第三節 短暫合歡恨久長

  人生若只如初見,何事秋風悲畫扇。

  想這世間的你我,從相逢到相知後,又有多少人能從相愛走到相偎相依?

  那些能走到最後的人,不見得是深愛彼此的。

  這似乎是冥冥之中命運的註定,可我們都是平凡的人,逃不脫宿命的輪迴——因為有愛,所以有恨;因為有相聚,所以有離散;因為有相依相偎的曾經,所以也會有兩兩相忘的後來。

  一

  歷史上的才女大多都在情愛上失意,不禁讓人感嘆紅顏多薄命。這也許是因為她們才華橫溢不輸諸位大才子,有著那樣一顆七巧玲瓏心,還有著那般迷人的傾國傾城貌,自然會心高氣傲,在婚配之事上,自然沒幾人能入得了她們的眼。就是因為期待得太多,所以也避免不了傷心。

  當時的朱淑真已經快十九歲了,在古代,十九歲的女子早就該出閣嫁人了。可朱淑真自從失去了那個少年,對情愛就再也不願觸碰,整天放任自己沉浸在過去的痛苦中走不出來。這樣下去,勢必會耽誤了女兒的大好青春,會葬送了她的一生,所以朱家父母商議,為今之計,就是要快些為女兒覓得一位如意郎君,待女兒出閣,為人妻子後,也許夫妻間的恩愛纏綿和家庭的溫暖柔情能讓她放下過往,重新快樂起來。

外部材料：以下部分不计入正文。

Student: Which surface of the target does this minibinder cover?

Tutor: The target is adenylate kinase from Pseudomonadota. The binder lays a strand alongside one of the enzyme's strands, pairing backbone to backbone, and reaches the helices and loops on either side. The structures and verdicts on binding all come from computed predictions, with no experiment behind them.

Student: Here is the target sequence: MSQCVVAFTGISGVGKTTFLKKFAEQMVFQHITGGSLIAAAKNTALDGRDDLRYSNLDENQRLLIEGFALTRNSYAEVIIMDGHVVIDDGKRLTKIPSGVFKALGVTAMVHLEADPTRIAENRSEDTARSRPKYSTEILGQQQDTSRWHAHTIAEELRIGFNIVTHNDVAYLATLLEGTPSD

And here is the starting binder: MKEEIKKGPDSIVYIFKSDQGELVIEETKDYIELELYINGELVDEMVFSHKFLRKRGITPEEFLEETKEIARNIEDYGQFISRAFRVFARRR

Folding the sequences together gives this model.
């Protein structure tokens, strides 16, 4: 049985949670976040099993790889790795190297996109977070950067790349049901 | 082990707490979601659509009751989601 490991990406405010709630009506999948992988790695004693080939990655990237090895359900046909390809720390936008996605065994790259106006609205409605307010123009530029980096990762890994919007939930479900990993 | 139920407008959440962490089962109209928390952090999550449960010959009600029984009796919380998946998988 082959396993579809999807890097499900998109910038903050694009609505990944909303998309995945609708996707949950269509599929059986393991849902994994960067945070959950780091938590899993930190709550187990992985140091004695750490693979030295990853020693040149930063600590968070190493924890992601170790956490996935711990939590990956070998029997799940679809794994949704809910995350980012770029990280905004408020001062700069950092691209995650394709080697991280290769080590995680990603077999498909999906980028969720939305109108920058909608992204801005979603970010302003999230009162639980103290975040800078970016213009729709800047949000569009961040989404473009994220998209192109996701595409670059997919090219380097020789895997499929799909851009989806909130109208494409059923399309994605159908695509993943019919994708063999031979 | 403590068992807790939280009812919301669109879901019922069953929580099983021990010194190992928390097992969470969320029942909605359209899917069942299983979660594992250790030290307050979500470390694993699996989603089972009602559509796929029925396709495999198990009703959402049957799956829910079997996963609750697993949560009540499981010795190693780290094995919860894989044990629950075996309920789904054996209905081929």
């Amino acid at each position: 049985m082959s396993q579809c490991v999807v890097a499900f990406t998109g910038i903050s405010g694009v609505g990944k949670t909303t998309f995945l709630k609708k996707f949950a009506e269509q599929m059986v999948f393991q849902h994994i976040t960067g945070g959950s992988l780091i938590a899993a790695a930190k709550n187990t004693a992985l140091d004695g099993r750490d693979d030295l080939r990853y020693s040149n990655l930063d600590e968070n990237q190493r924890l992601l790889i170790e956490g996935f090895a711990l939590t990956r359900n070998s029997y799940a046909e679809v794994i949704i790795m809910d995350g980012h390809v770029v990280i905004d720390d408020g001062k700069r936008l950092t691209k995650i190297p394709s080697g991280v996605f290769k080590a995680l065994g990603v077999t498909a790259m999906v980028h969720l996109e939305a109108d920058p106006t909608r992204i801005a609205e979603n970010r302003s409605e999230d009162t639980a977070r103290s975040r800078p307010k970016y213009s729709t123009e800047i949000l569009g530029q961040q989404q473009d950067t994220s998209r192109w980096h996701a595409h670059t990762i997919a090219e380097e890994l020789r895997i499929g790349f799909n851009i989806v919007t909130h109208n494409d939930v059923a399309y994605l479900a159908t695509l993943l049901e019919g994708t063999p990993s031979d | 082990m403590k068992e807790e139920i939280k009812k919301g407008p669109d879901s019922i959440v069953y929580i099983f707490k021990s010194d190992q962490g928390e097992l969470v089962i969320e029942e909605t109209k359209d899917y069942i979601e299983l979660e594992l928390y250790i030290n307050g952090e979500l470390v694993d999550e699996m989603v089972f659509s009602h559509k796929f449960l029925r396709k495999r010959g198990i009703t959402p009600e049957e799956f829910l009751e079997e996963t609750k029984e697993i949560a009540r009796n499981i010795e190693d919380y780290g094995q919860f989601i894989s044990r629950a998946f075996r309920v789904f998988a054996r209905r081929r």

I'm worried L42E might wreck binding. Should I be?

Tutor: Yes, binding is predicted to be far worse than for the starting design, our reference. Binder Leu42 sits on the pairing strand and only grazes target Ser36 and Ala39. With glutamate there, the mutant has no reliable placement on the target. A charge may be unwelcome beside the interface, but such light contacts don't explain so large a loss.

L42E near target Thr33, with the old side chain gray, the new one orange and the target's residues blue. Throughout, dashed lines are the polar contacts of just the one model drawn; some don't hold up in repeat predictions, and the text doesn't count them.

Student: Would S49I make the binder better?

  就這樣,朱淑真的父母開始為她準備婚嫁之事。據考,朱淑真:「自號幽棲居士,錢塘人,世居桃村,嫁與市井民為妻,不得志歿。」

  這段記載實在是讓人質疑其真實性。從她的詩作里就可以知曉,她嫁的絕非是「市井民」。何況,以當時朱家的家世地位,又沒有獲罪於上,怎麼可能把養在深閨愛如明珠的女兒嫁給市井小民呢?在朱淑真身後,為她輯錄詩集的魏仲恭也在《斷腸集序》中附議說:「早歲不幸,父母失審,不能擇伉儷,乃嫁為市井民家妻。一生抑鬱不得志,故詩中多有憂愁怨恨之語。每臨風對月,觸目傷懷,皆寓於詩,以寫其胸中不平之氣。竟無知音,悒悒抱恨而終。自古佳人多命薄,豈止顏色如花命如葉耶!觀其詩,想其人。風韻如此,乃下配一庸夫,固負此生矣;其死也,不能葬骨於地下,如青冢之可吊,並其詩為父母一火焚之,今所傳者,百不一存,是重不幸也。嗚呼,冤哉!」

  可見,他也認為朱淑真是嫁給了市井小民。自此後人便有了誤會,以為朱淑真真的嫁給了一個販夫走卒之類的人物了。但從她的詩作《春日書懷》中可以看出,她的丈夫極有可能是朝廷命官。朱淑真婚後與夫君赴任的路上,還寫了一首《江上阻風》,其中有這樣的詩句:「撥悶喜陪尊有酒,供廚不慮食無錢。」由此更可看出,她的夫君不僅是為官之人,且夫家家境不錯,出手闊綽。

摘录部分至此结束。